- [ASSIGNMENT]
Beneath this task are records; print exactly the stretch of them from the line with "User: Would F8R with M31A be worth adopting?" through the line with "Model: No, predicted binding falls", both ends included.

══════

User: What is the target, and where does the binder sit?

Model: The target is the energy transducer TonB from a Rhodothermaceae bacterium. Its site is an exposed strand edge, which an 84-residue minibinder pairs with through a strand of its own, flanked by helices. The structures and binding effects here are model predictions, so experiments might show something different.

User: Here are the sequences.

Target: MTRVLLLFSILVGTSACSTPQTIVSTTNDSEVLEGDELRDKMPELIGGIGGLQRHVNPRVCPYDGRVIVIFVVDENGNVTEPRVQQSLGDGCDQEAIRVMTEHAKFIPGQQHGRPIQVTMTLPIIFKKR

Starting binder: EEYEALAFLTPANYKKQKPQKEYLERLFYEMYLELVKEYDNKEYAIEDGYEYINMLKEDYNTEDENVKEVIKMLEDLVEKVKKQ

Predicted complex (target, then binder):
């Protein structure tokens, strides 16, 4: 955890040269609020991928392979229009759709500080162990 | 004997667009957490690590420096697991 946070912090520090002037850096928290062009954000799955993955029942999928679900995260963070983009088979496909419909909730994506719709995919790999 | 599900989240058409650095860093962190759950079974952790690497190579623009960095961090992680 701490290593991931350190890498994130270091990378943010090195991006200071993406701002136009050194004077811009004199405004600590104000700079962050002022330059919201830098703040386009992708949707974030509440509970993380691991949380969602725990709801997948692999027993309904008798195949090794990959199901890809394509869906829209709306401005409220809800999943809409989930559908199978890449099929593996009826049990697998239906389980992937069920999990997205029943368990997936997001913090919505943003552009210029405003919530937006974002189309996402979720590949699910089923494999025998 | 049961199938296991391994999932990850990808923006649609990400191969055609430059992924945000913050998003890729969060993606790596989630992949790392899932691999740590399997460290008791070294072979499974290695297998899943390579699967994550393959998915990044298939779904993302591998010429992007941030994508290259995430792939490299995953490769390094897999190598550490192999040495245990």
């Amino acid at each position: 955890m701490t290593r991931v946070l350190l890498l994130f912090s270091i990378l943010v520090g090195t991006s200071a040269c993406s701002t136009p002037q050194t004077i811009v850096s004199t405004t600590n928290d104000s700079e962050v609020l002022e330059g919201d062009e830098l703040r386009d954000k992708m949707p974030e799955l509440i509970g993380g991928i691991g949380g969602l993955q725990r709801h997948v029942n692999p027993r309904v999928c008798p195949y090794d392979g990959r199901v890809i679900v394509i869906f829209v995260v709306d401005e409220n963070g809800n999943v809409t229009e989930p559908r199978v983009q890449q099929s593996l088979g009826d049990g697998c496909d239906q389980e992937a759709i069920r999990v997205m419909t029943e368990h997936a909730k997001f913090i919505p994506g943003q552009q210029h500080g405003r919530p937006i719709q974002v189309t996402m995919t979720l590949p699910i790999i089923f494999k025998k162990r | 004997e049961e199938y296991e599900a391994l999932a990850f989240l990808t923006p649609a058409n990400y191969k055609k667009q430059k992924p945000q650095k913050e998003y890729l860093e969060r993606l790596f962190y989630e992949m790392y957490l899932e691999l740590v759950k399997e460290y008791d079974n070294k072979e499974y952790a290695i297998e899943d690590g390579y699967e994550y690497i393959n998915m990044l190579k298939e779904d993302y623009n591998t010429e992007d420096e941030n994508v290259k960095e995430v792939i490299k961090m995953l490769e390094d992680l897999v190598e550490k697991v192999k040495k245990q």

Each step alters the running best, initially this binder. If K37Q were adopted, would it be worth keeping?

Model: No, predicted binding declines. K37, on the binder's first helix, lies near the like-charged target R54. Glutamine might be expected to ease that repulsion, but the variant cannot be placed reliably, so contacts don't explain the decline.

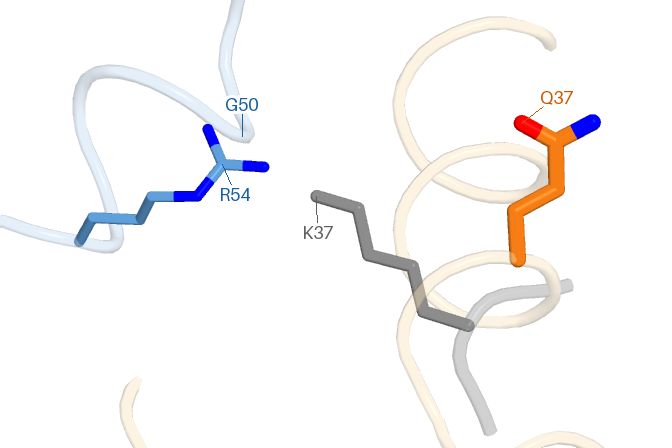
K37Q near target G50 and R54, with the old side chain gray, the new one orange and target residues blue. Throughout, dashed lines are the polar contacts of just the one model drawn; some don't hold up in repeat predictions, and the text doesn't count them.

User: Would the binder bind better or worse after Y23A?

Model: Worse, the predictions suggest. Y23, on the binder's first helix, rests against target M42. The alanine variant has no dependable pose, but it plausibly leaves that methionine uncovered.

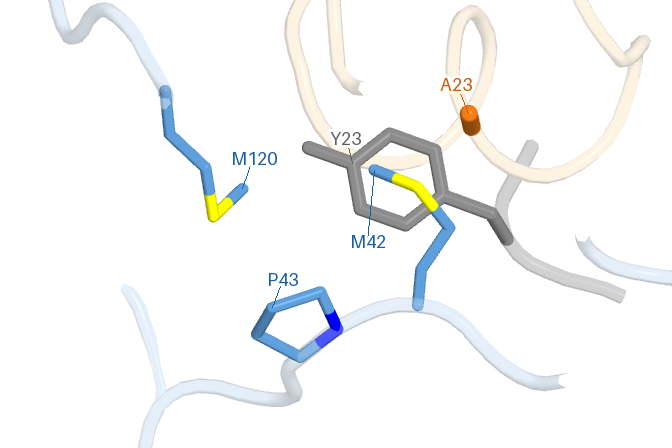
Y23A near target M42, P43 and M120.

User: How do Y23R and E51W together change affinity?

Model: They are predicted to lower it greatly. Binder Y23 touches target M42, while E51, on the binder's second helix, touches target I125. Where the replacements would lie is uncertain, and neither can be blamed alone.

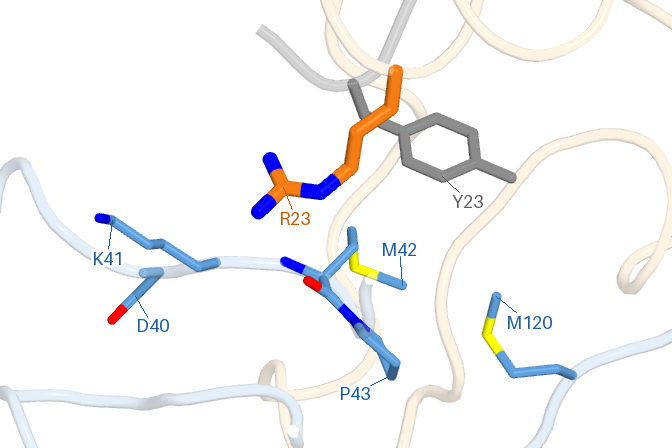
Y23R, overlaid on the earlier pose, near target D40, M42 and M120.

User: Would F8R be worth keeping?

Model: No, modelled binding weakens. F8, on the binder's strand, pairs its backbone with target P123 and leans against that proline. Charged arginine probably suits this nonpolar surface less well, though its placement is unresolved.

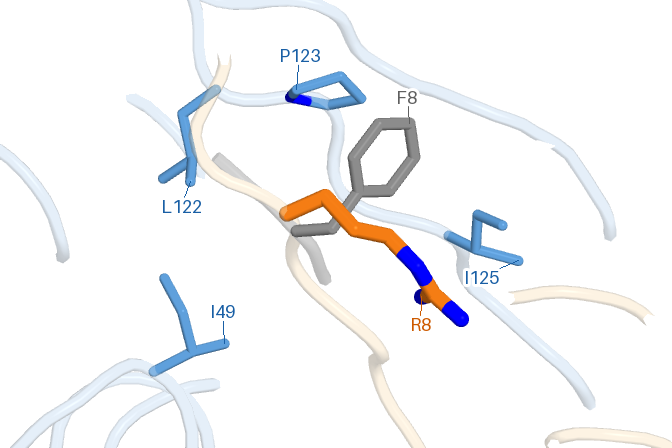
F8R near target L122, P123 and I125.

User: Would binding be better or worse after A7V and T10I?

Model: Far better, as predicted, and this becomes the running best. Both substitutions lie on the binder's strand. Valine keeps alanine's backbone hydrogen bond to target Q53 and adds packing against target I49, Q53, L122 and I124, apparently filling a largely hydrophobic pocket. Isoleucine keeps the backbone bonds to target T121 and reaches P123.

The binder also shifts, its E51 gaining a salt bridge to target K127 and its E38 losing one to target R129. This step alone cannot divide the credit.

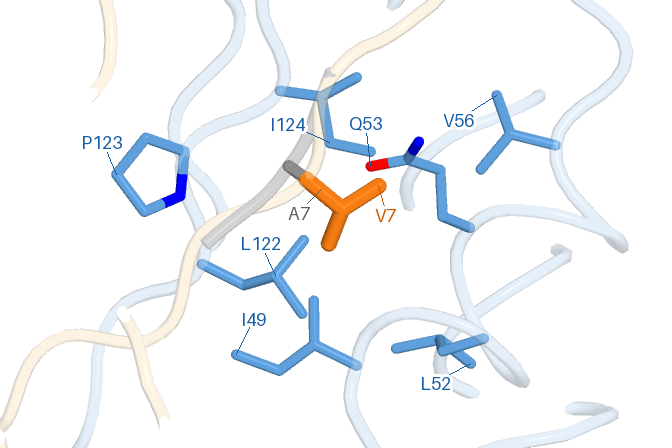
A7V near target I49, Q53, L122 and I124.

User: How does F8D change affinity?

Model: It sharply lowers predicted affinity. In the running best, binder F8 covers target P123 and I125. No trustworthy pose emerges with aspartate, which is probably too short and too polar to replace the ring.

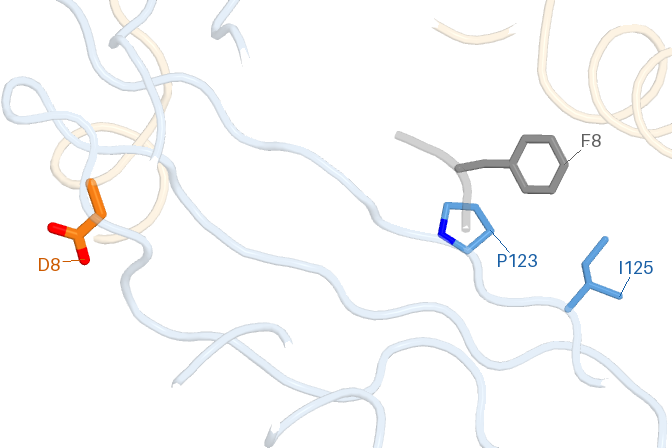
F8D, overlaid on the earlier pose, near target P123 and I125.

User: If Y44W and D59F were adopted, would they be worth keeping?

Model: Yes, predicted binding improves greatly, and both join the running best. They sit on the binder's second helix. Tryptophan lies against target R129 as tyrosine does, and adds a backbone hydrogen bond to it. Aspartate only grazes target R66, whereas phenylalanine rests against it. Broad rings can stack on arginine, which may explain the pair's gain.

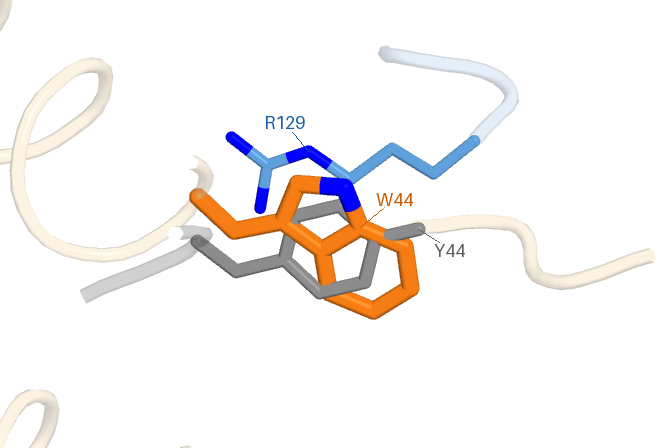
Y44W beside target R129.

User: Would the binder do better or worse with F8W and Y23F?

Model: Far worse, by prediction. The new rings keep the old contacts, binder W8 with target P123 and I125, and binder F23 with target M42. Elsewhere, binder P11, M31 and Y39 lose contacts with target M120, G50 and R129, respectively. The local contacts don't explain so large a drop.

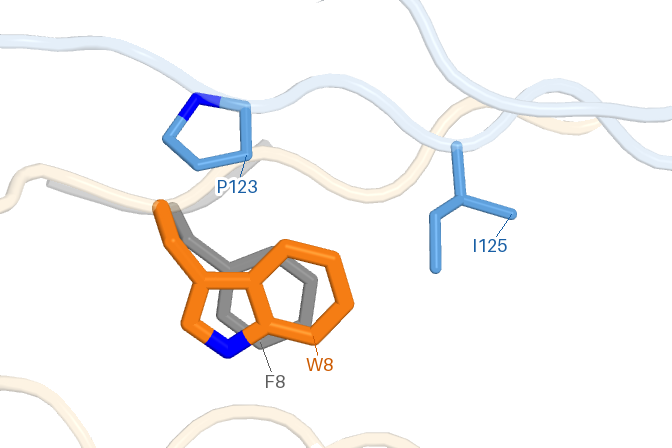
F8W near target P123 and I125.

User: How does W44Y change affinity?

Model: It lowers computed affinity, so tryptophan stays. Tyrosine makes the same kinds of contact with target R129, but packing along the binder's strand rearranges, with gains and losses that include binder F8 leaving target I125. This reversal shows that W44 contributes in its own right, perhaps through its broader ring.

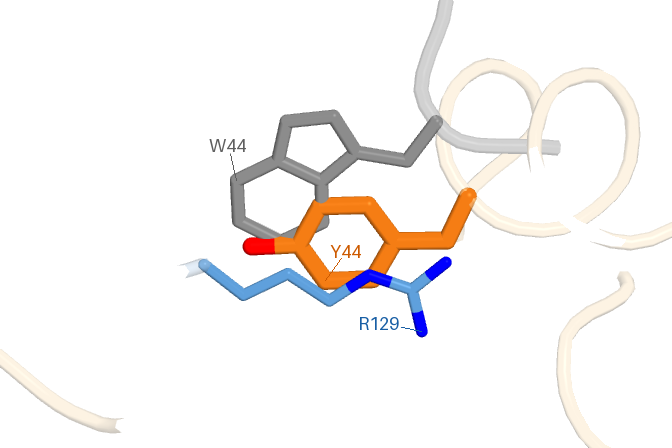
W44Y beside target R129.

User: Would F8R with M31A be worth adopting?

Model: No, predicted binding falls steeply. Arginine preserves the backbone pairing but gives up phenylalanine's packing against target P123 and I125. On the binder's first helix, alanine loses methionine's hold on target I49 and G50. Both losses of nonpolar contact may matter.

══════

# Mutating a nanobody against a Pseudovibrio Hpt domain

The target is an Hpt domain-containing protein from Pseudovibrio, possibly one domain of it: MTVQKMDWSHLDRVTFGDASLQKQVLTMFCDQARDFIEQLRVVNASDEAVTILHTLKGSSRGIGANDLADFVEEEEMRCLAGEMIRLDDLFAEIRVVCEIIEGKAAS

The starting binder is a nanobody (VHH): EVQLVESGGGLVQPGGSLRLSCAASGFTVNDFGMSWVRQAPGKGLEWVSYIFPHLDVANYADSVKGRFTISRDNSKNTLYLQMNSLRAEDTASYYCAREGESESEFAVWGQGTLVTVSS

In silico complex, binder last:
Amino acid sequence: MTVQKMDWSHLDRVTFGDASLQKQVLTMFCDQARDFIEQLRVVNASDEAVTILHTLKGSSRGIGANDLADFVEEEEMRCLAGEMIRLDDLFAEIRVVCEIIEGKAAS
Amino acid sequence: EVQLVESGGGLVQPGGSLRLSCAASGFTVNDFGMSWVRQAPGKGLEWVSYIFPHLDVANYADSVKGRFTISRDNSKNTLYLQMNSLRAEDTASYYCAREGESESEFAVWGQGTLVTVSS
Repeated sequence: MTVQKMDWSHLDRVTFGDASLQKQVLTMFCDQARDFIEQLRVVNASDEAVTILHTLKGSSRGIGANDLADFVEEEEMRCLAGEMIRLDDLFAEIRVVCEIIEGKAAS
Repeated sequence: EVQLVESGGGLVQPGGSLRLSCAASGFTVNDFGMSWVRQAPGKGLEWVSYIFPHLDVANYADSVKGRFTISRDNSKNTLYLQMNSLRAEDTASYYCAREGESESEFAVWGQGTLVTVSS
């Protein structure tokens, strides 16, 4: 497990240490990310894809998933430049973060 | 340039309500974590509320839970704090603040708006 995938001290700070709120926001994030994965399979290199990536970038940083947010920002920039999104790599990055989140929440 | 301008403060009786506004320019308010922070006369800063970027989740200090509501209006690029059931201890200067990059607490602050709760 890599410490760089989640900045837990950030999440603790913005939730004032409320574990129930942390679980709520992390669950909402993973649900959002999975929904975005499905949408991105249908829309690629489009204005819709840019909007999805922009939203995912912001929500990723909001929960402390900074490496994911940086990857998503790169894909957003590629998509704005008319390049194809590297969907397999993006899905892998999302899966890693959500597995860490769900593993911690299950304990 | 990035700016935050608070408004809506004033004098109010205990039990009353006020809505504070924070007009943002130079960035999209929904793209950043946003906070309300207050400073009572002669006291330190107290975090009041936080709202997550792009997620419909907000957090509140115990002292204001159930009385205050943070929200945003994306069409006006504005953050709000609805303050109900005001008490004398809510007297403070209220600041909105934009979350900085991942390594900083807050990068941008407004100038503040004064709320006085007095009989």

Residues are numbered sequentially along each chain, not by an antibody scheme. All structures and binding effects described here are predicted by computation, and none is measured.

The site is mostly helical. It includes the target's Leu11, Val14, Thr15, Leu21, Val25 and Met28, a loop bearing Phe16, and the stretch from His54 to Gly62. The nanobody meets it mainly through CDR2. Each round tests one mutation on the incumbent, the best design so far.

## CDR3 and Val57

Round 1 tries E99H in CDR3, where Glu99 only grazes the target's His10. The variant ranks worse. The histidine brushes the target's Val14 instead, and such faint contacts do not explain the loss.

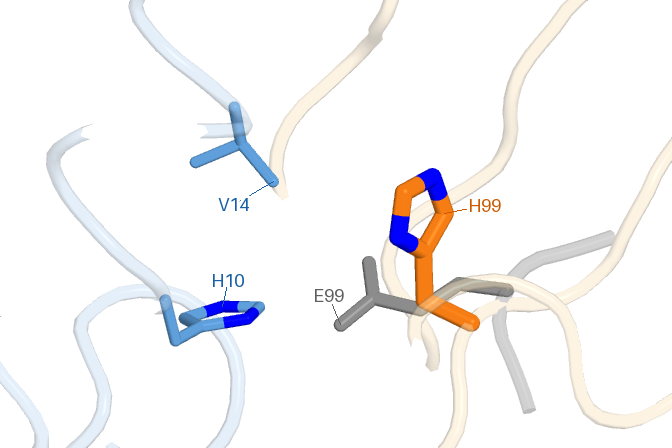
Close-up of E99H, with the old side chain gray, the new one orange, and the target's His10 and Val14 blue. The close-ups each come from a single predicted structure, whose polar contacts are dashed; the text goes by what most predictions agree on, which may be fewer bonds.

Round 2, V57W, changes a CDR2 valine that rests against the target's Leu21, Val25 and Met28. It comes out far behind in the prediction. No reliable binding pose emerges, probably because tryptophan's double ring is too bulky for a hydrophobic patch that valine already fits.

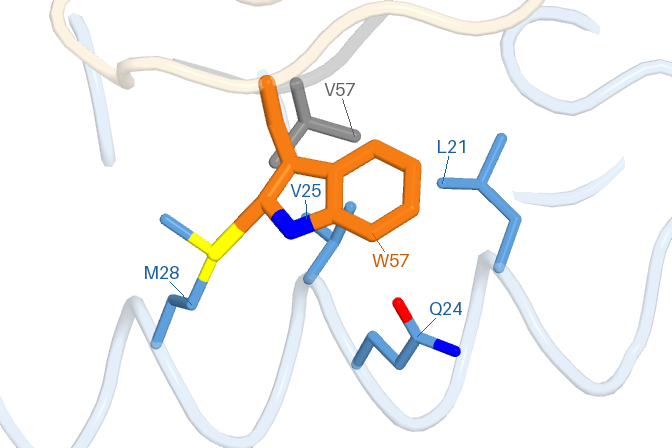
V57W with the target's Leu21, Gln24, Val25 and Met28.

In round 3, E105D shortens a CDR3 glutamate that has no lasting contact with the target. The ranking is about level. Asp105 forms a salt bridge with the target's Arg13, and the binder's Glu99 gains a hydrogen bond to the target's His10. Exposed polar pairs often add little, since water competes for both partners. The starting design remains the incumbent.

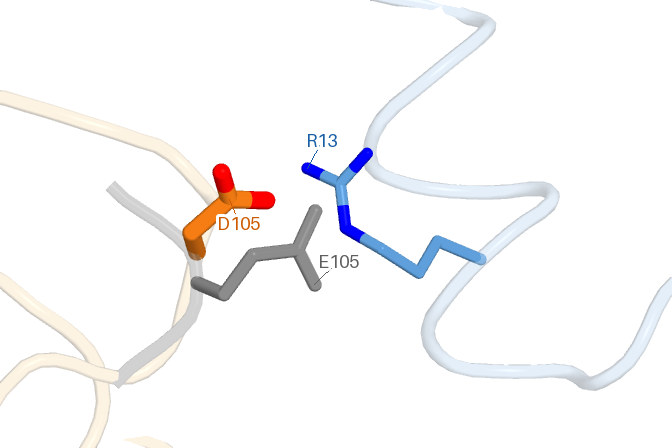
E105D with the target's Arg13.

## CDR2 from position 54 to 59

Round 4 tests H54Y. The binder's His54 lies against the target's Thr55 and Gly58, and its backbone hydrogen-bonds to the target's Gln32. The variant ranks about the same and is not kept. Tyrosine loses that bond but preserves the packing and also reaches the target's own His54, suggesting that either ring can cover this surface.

══════

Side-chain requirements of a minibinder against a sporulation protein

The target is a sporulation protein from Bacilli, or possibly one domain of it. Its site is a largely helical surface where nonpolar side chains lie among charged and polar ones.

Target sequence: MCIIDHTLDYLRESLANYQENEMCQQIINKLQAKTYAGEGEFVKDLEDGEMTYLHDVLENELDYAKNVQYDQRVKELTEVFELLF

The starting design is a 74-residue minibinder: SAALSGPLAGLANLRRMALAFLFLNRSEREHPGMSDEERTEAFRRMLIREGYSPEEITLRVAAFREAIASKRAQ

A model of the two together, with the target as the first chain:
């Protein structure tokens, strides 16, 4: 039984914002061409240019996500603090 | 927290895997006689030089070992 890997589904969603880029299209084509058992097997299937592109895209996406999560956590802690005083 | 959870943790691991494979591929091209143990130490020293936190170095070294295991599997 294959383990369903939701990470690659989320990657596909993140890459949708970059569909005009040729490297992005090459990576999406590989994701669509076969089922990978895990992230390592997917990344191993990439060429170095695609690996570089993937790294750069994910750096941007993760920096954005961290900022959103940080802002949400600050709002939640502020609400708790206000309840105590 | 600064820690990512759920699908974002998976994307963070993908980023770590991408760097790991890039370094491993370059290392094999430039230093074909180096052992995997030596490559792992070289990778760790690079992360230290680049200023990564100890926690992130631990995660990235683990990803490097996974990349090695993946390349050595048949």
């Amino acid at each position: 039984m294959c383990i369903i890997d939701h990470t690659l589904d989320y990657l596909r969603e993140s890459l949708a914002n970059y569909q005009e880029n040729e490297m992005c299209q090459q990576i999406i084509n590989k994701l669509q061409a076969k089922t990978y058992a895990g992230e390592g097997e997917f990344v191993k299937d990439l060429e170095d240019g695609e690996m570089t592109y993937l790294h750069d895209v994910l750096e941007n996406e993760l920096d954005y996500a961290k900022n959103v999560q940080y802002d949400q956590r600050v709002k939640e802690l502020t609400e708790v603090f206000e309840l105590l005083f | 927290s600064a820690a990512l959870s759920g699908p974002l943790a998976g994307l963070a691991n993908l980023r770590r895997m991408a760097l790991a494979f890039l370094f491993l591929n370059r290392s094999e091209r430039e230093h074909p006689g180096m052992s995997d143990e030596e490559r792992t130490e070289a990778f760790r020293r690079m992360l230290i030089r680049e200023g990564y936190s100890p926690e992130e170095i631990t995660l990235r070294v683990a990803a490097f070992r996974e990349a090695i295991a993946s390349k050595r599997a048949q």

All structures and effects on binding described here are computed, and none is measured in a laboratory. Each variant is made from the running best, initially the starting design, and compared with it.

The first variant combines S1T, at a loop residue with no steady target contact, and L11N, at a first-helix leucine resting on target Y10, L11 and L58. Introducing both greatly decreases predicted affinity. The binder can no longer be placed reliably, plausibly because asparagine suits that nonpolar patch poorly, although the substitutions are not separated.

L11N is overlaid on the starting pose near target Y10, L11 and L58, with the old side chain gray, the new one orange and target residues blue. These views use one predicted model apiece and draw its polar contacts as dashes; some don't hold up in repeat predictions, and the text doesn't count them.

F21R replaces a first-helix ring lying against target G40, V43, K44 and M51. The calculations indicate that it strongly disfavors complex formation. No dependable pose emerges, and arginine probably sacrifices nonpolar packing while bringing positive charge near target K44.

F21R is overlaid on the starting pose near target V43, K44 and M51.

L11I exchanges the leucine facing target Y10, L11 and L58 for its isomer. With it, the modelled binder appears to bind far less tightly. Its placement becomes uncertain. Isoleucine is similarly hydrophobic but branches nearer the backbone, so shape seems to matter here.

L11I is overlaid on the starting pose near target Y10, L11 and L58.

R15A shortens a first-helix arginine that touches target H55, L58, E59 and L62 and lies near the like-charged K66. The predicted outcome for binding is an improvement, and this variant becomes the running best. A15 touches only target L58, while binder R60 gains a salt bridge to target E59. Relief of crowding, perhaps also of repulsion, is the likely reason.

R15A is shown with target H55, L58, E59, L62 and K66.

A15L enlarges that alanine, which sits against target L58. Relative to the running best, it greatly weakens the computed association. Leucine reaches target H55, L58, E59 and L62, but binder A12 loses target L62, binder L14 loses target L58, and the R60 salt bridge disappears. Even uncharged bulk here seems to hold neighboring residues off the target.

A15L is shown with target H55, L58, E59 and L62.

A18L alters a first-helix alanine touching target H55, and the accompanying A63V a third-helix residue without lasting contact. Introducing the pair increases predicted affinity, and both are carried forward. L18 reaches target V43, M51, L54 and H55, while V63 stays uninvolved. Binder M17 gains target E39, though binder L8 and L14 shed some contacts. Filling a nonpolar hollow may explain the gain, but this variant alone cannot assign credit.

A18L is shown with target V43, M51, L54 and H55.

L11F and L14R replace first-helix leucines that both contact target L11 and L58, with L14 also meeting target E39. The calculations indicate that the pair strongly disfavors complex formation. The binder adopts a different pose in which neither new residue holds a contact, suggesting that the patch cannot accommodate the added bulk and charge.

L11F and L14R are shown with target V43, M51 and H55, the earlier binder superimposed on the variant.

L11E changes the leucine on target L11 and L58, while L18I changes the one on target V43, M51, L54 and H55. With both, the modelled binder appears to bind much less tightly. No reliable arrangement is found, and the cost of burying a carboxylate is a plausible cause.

══════

- [SOLUTION TO THE PROBLEM]
User: Would F8R with M31A be worth adopting?

Model: No, predicted binding falls steeply. Arginine preserves the backbone pairing but gives up phenylalanine's packing against target P123 and I125. On the binder's first helix, alanine loses methionine's hold on target I49 and G50. Both losses of nonpolar contact may matter.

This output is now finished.